Um acordo de leniência assinado pelo Ministério Público Estadual de São Paulo com a Odebrecht vai permitir que a empreiteira utilize contratos de obras e serviços fechados com a Prefeitura da capital paulista para quitar R$ 21,2 milhões que aceitou devolver aos cofres do Município. O acordo refere-se ao caso envolvendo pagamentos ilícitos que teriam sido feitos ao ex-prefeito paulistano e atual ministro das Comunicações, Gilberto Kassab (PSD), em troca de vantagens em negócios na cidade. Pelo “termo de autocomposição”, nome técnico do acordo, a Odebrecht poderá parcelar o pagamento em 22 anos – sendo que 70% da quantia deve ser paga em até dez anos – ou ainda descontar total ou parcialmente esse valor de possíveis créditos que
tenha a receber da Prefeitura, como dívidas de contratos antigos. O acordo foi assinado em dezembro por quatro promotores da Promotoria do Patrimônio Público e Social, pelo procurador-geral do Município, Ricardo Ferrari Nogueira, e pelos advogados da Odebrecht.

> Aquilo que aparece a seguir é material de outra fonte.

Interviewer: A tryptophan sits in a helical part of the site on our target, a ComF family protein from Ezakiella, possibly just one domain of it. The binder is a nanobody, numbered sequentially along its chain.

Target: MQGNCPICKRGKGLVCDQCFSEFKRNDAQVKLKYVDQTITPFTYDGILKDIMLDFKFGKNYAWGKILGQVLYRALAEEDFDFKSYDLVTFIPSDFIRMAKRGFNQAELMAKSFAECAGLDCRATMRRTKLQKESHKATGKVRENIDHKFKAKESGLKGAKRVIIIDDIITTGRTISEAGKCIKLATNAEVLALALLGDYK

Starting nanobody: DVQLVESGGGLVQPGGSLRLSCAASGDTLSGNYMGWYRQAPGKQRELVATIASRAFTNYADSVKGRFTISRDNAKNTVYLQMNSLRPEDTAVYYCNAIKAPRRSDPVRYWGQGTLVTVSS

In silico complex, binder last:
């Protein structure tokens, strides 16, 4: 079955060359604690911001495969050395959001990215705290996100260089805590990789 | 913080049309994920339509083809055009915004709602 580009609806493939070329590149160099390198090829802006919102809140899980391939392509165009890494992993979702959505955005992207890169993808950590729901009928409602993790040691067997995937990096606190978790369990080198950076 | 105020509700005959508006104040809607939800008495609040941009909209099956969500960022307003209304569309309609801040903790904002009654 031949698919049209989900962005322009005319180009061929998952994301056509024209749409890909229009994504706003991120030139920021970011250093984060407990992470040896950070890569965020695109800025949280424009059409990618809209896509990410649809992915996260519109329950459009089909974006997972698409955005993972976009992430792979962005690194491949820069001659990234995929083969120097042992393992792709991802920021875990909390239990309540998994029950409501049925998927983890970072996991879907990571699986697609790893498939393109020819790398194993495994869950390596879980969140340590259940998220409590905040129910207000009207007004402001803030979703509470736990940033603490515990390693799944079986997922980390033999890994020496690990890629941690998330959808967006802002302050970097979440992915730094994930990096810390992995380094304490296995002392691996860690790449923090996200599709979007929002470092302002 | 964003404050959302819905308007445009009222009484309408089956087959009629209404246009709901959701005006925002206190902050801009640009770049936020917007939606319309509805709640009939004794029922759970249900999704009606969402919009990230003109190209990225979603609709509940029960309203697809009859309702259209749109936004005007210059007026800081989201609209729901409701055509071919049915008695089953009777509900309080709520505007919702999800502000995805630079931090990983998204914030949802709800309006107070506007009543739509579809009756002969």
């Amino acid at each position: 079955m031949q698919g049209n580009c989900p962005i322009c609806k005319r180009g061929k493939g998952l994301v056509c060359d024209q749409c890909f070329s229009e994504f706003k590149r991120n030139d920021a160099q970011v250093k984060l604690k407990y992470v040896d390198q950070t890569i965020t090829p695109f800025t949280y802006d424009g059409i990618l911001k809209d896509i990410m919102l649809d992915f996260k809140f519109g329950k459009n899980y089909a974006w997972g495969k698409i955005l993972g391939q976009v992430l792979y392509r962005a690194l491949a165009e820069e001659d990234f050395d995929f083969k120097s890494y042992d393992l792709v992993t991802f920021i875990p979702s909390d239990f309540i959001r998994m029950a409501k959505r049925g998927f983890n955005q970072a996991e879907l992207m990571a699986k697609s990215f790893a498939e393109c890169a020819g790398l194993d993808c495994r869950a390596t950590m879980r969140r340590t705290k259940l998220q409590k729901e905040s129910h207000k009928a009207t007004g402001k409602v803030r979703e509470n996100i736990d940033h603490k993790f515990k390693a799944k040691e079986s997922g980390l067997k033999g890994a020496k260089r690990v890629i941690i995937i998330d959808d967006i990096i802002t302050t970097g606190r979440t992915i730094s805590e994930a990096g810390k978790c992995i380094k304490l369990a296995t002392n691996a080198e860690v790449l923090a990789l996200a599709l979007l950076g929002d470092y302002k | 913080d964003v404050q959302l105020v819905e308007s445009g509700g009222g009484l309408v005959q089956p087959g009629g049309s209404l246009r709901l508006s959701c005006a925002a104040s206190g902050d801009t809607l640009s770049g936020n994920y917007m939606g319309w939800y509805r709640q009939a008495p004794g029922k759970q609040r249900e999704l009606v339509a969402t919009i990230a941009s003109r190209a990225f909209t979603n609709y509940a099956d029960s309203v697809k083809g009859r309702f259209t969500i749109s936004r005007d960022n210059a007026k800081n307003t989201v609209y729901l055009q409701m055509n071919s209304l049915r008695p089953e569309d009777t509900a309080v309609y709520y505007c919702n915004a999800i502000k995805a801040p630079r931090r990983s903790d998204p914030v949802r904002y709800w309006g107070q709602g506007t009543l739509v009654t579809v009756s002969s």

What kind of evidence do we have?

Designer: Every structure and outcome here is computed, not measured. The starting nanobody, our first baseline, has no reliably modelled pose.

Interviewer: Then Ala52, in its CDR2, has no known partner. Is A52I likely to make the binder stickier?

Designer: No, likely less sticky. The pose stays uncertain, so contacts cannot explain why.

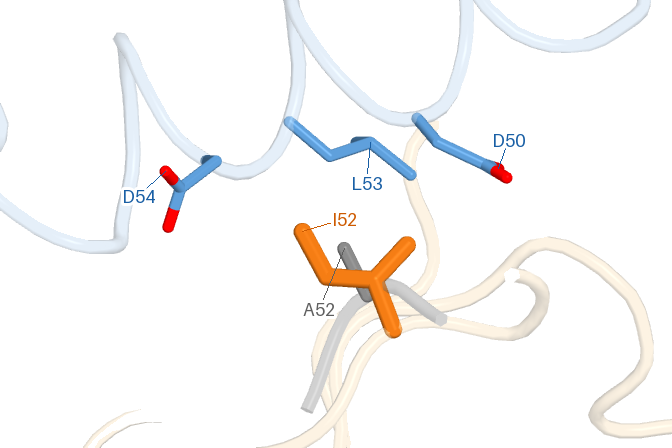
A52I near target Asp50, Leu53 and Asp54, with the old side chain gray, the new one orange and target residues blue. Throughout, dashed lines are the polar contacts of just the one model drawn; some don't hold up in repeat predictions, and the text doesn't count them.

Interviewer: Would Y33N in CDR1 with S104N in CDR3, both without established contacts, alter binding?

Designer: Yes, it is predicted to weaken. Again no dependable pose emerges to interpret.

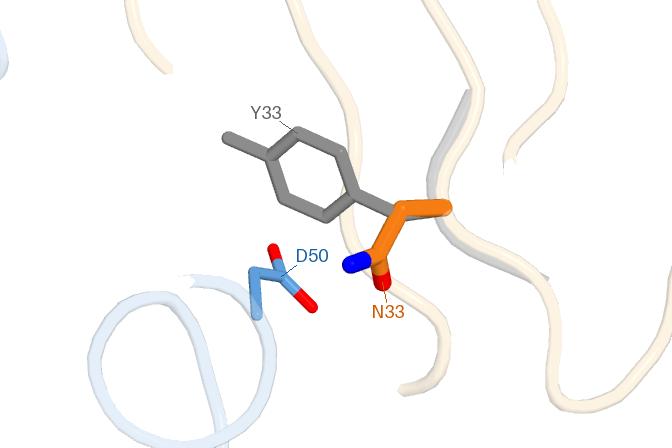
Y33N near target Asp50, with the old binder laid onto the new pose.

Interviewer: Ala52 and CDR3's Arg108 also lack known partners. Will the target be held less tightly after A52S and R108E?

Para ter validade ele ainda precisa ser homologado pela Justiça. A possibilidade de usar contratos públicos ou precatórios para indenizações envolvendo casos de corrupção é uma inovação feita pelo MP paulista que não existiu nos acordos firmados pela força-tarefa da Lava Jato. Desta forma, a Odebrecht passa a constar como uma empresa idônea que poderá participar de licitações envolvendo obras da Prefeitura e, caso vença o certame, ter o valor da indenização descontado dos pagamentos feitos pelo Município. Segundo o promotor Silvio Marques, os termos do acordo também foram negociados com a gestão do prefeito João Doria (PSDB), interessada em receber os recursos mais rápido. “Você tem duas escolhas: ou obtém isso e as provas ou a vantagem econômica, evidentemente, vai demorar para
pagar.
A empresa se comprometeu a entregar as provas para pegar os agentes públicos. Seguimos a mesma linha da Lava Jato, de não matar a fonte produtiva. É melhor pegar os ovos do que matar a galinha”, defendeu o promotor. O acordo envolve a delação feita pelos executivos da Odebrecht sobre pagamentos ilícitos que teriam sido feitos ao ex-prefeito e ministro Gilberto Kassab entre 2008 e 2014. Nas planilhas da empreiteira, o “Kibe”, codinome atribuído a Kassab na campanha à Prefeitura de São Paulo, em 2008, é destinatário de R$ 3,4 milhões. Já os outros pagamentos, no valor de R$ 17,9 milhões constam como “Chefe Turco” e “Projeto”. Os dados constavam do Drousys, sistema de controle do Setor de Operações Estruturadas da Odebrecht, conhecido como departamento de propinas. Kassab foi delatado pelos executivos Benedicto Júnior e Paulo Cesena, da Odebrecht. Segundo os delatores, entre 2008 e 2014, houve pagamentos de vantagens indevidas para o ministro em montante superior a R$ 20 milhões.
Os repasses teriam como objetivo “obter vantagens” de Kassab na condição de prefeito de São Paulo e, depois, de ministro das Cidades do governo Dilma Rousseff. Em maio de 2017, as delações da Lava Jato envolvendo obras públicas estaduais e municipais foram distribuídas na Promotoria do Patrimônio Público para promotores apurarem a responsabilidade cível dos agentes públicos – na esfera criminal, o caso de Kassab está no Supremo Tribunal Federal (STF) porque o ministro tem foro privilegiado. Em dezembro, o MP moveu ação judicial cobrando devolução de R$ 85 milhões de Kassab.
Em nota, a assessoria do ministro diz que “trata-se de tema recorrente, abordado sob diferentes versões e afirmações absurdas”. Segundo a nota, “o ministro reafirma a lisura e tranquilidade de sua conduta e ratifica sua absoluta confiança no Judiciário e no Ministério Público”. Com o acordo, a Odebrecht se compromete a cooperar com as investigações envolvendo os agentes públicos envolvidos, fornecendo informações e provas dos malfeitos. Em troca, a empreiteira deixa o polo passivo da ação feita contra ela e Kassab em dezembro e todas as empresas do grupo ou executivos e ex-diretores ficam imunes a qualquer ação futura envolvendo os fatos delatados. Além disso, fica livre para assinar novos contratos com a Prefeitura. Os advogados que assinaram o acordo não foram localizados.